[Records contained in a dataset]
------------------------------------
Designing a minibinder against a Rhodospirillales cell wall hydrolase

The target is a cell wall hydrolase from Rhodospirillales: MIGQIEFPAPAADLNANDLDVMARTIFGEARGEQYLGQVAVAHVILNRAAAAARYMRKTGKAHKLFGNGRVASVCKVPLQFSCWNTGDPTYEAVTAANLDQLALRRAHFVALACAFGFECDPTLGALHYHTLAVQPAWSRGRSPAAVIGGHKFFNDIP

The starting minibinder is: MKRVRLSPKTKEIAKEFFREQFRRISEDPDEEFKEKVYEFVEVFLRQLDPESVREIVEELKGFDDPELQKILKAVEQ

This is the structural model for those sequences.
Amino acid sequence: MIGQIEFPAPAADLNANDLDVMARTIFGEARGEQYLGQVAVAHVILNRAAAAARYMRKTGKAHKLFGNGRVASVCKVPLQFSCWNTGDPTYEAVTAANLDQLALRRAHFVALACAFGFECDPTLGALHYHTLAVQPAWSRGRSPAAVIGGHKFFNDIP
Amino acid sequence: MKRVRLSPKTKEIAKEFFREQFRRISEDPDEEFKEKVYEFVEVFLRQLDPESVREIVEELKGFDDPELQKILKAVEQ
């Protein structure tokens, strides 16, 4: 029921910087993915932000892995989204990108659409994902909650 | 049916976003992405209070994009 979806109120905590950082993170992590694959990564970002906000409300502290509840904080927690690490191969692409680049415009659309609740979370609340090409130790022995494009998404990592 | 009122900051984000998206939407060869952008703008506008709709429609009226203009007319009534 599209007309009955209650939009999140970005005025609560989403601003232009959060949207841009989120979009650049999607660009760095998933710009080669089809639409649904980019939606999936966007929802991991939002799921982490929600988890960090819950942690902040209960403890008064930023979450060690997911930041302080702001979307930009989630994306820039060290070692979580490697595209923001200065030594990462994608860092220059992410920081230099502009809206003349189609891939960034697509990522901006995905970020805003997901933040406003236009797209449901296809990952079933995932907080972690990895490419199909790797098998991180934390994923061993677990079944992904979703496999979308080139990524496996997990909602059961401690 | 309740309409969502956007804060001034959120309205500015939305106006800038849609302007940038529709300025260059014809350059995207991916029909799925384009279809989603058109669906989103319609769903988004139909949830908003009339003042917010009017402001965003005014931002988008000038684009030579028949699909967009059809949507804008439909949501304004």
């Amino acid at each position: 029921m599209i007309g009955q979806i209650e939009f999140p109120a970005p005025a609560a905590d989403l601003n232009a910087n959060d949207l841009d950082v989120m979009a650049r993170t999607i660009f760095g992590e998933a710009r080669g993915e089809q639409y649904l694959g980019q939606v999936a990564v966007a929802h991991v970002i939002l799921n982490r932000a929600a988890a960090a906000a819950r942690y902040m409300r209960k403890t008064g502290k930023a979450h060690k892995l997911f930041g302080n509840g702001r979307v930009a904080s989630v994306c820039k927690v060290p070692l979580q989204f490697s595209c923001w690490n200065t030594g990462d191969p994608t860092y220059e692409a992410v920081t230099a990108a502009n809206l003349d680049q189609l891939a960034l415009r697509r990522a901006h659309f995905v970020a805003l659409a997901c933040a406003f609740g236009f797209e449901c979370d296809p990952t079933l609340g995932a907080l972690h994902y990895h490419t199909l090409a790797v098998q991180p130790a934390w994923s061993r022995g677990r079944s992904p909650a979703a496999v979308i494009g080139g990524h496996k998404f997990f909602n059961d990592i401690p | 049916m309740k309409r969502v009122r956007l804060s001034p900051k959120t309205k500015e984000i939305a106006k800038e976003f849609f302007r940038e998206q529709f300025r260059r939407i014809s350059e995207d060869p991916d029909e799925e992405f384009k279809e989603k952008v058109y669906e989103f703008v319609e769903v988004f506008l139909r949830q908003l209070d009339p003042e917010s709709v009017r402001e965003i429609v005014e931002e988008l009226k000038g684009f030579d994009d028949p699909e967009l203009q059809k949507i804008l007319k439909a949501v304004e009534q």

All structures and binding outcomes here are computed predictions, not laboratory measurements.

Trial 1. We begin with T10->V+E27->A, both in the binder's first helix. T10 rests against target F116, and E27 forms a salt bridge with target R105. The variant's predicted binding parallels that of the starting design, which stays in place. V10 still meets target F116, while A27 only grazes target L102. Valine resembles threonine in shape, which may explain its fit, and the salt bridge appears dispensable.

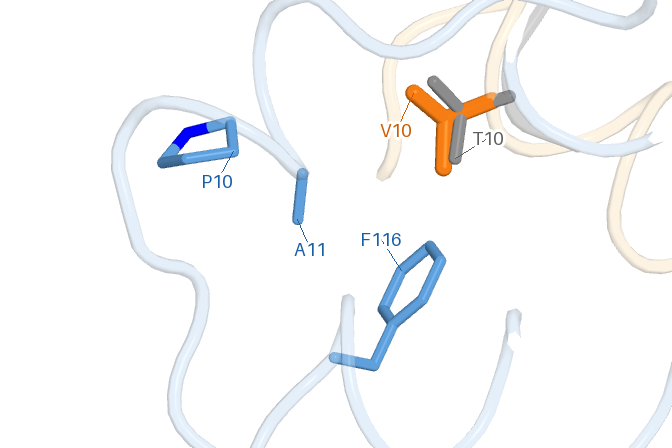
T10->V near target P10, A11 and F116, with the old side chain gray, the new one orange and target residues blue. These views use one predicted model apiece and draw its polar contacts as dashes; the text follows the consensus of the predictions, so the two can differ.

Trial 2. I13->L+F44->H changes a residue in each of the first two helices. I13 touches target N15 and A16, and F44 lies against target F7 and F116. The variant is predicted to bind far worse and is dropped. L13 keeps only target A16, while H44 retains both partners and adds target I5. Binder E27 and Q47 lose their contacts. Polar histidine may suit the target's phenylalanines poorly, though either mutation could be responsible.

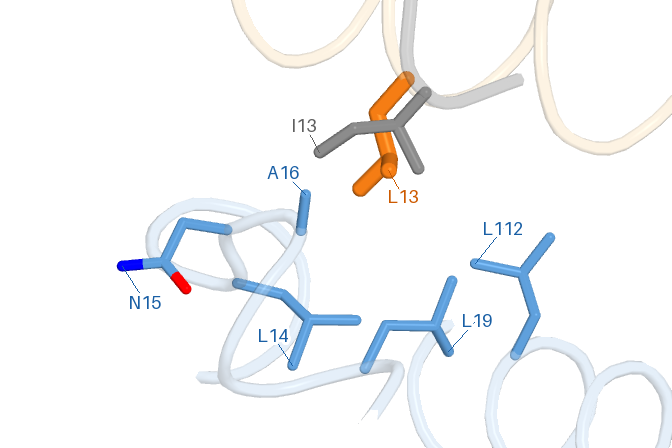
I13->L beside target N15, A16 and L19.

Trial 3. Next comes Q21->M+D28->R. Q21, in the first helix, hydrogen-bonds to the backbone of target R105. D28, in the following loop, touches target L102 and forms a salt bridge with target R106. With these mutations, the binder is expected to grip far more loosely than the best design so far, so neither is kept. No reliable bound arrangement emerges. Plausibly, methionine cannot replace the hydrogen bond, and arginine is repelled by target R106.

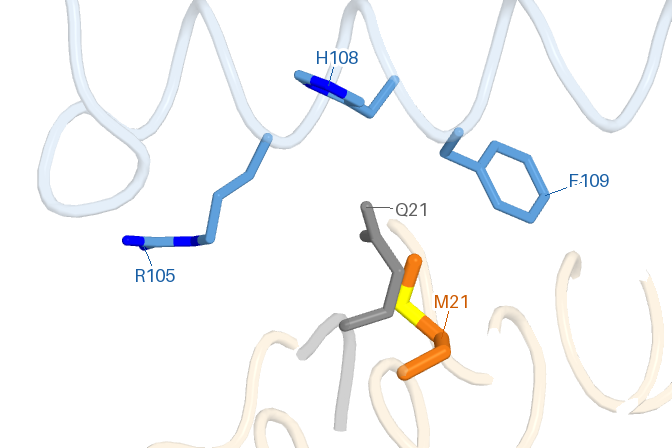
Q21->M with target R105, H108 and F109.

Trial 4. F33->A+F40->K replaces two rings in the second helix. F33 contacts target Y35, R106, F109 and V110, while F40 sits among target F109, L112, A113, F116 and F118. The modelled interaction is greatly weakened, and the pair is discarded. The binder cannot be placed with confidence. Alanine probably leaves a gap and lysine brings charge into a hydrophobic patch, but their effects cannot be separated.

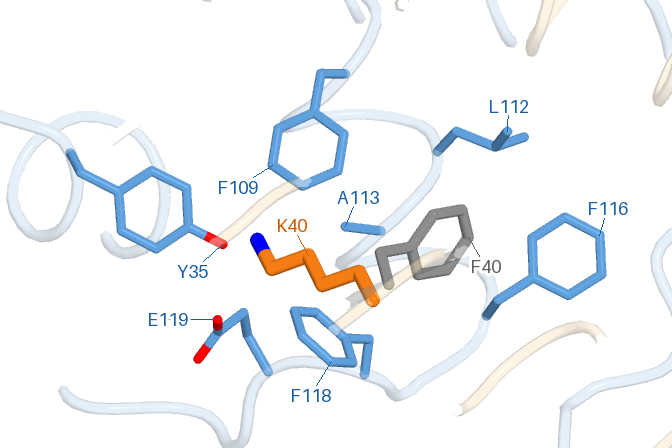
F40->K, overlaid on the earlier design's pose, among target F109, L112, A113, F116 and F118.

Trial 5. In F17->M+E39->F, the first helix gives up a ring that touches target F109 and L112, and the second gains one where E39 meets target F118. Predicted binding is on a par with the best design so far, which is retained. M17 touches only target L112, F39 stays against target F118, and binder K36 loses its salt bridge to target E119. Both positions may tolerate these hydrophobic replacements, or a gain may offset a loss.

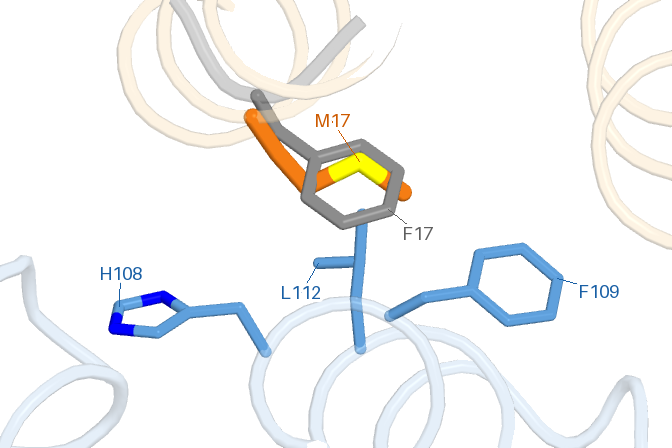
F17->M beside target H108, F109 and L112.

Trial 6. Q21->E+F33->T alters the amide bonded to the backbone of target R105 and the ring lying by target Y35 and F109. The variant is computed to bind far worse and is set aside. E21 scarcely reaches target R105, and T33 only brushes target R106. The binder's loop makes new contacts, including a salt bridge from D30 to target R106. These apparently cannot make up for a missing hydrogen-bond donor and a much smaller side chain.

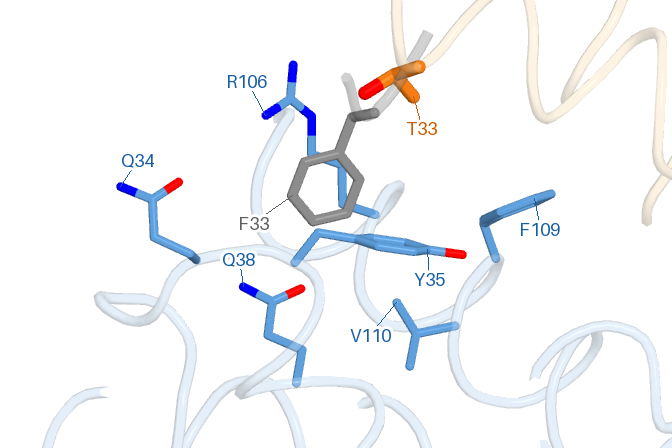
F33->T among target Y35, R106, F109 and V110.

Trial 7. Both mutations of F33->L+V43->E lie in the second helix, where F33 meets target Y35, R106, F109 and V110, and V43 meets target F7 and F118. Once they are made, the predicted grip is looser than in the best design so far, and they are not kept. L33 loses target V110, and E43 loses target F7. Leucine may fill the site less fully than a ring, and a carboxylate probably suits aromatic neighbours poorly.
------------------------------------
What is being asked
Using the data above, give again exactly the lines starting at the one holding "All structures and" and ending at the one holding "T10->V near target", inclusive, and nothing more. Omit the pictures.

Reply to the exercise
All structures and binding outcomes here are computed predictions, not laboratory measurements.

Trial 1. We begin with T10->V+E27->A, both in the binder's first helix. T10 rests against target F116, and E27 forms a salt bridge with target R105. The variant's predicted binding parallels that of the starting design, which stays in place. V10 still meets target F116, while A27 only grazes target L102. Valine resembles threonine in shape, which may explain its fit, and the salt bridge appears dispensable.

T10->V near target P10, A11 and F116, with the old side chain gray, the new one orange and target residues blue. These views use one predicted model apiece and draw its polar contacts as dashes; the text follows the consensus of the predictions, so the two can differ.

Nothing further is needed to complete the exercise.